Entries taken from a collection:
Start of Block

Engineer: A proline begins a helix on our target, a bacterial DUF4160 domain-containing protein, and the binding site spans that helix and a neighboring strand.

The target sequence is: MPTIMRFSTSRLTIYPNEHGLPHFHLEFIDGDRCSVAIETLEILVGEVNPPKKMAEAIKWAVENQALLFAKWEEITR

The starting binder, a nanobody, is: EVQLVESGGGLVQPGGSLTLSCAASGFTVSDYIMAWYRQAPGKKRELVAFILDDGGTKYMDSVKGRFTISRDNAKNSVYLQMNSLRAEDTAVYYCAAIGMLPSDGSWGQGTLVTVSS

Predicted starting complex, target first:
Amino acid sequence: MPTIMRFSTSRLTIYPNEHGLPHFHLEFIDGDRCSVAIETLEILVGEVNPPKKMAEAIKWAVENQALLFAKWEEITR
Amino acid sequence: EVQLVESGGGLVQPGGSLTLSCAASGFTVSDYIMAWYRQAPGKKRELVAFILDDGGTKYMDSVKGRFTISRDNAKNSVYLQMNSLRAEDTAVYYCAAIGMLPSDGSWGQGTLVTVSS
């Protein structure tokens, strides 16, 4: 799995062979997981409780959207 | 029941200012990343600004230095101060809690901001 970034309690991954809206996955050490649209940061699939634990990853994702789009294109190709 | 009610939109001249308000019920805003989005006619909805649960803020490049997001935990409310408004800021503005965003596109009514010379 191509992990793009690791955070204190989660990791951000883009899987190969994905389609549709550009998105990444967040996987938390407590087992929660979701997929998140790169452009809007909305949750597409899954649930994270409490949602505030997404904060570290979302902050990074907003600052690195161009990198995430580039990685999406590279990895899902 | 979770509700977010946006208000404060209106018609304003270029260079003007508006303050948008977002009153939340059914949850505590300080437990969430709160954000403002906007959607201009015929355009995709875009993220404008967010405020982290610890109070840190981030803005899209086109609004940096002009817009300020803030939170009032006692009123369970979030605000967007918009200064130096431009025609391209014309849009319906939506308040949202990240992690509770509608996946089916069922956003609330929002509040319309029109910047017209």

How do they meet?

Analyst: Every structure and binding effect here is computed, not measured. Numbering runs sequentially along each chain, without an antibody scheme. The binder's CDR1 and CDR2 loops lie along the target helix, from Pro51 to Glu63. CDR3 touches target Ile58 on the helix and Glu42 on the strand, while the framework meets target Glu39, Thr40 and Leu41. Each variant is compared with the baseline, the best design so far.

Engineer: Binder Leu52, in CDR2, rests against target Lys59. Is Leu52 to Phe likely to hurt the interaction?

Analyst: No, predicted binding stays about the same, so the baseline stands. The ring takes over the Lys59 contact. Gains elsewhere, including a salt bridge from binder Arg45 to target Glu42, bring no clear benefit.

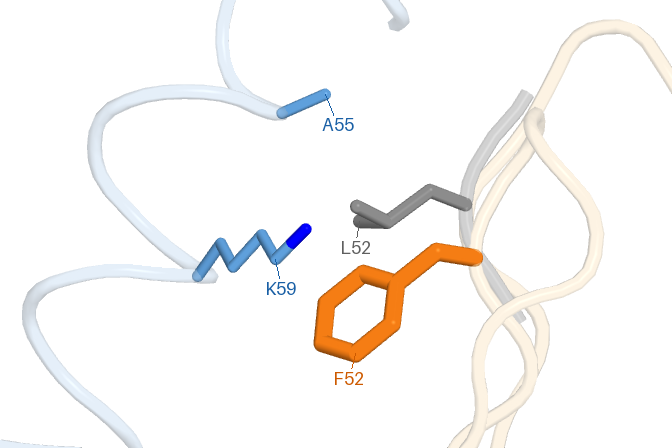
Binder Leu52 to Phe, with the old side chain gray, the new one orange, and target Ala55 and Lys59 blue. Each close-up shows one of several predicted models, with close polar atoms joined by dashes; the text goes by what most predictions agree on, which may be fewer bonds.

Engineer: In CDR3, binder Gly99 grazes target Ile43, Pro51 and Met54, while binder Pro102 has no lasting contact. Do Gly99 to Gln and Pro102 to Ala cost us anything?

End of Block

_DIRECTIONS FOR THIS TASK:_ Exactly as written above, print every record, and keep the pictures out.

_RESPONSE TO THE EXERCISE:_
Engineer: A proline begins a helix on our target, a bacterial DUF4160 domain-containing protein, and the binding site spans that helix and a neighboring strand.

The target sequence is: MPTIMRFSTSRLTIYPNEHGLPHFHLEFIDGDRCSVAIETLEILVGEVNPPKKMAEAIKWAVENQALLFAKWEEITR

The starting binder, a nanobody, is: EVQLVESGGGLVQPGGSLTLSCAASGFTVSDYIMAWYRQAPGKKRELVAFILDDGGTKYMDSVKGRFTISRDNAKNSVYLQMNSLRAEDTAVYYCAAIGMLPSDGSWGQGTLVTVSS

Predicted starting complex, target first:
Amino acid sequence: MPTIMRFSTSRLTIYPNEHGLPHFHLEFIDGDRCSVAIETLEILVGEVNPPKKMAEAIKWAVENQALLFAKWEEITR
Amino acid sequence: EVQLVESGGGLVQPGGSLTLSCAASGFTVSDYIMAWYRQAPGKKRELVAFILDDGGTKYMDSVKGRFTISRDNAKNSVYLQMNSLRAEDTAVYYCAAIGMLPSDGSWGQGTLVTVSS
């Protein structure tokens, strides 16, 4: 799995062979997981409780959207 | 029941200012990343600004230095101060809690901001 970034309690991954809206996955050490649209940061699939634990990853994702789009294109190709 | 009610939109001249308000019920805003989005006619909805649960803020490049997001935990409310408004800021503005965003596109009514010379 191509992990793009690791955070204190989660990791951000883009899987190969994905389609549709550009998105990444967040996987938390407590087992929660979701997929998140790169452009809007909305949750597409899954649930994270409490949602505030997404904060570290979302902050990074907003600052690195161009990198995430580039990685999406590279990895899902 | 979770509700977010946006208000404060209106018609304003270029260079003007508006303050948008977002009153939340059914949850505590300080437990969430709160954000403002906007959607201009015929355009995709875009993220404008967010405020982290610890109070840190981030803005899209086109609004940096002009817009300020803030939170009032006692009123369970979030605000967007918009200064130096431009025609391209014309849009319906939506308040949202990240992690509770509608996946089916069922956003609330929002509040319309029109910047017209």

How do they meet?

Analyst: Every structure and binding effect here is computed, not measured. Numbering runs sequentially along each chain, without an antibody scheme. The binder's CDR1 and CDR2 loops lie along the target helix, from Pro51 to Glu63. CDR3 touches target Ile58 on the helix and Glu42 on the strand, while the framework meets target Glu39, Thr40 and Leu41. Each variant is compared with the baseline, the best design so far.

Engineer: Binder Leu52, in CDR2, rests against target Lys59. Is Leu52 to Phe likely to hurt the interaction?

Analyst: No, predicted binding stays about the same, so the baseline stands. The ring takes over the Lys59 contact. Gains elsewhere, including a salt bridge from binder Arg45 to target Glu42, bring no clear benefit.

Binder Leu52 to Phe, with the old side chain gray, the new one orange, and target Ala55 and Lys59 blue. Each close-up shows one of several predicted models, with close polar atoms joined by dashes; the text goes by what most predictions agree on, which may be fewer bonds.

Engineer: In CDR3, binder Gly99 grazes target Ile43, Pro51 and Met54, while binder Pro102 has no lasting contact. Do Gly99 to Gln and Pro102 to Ala cost us anything?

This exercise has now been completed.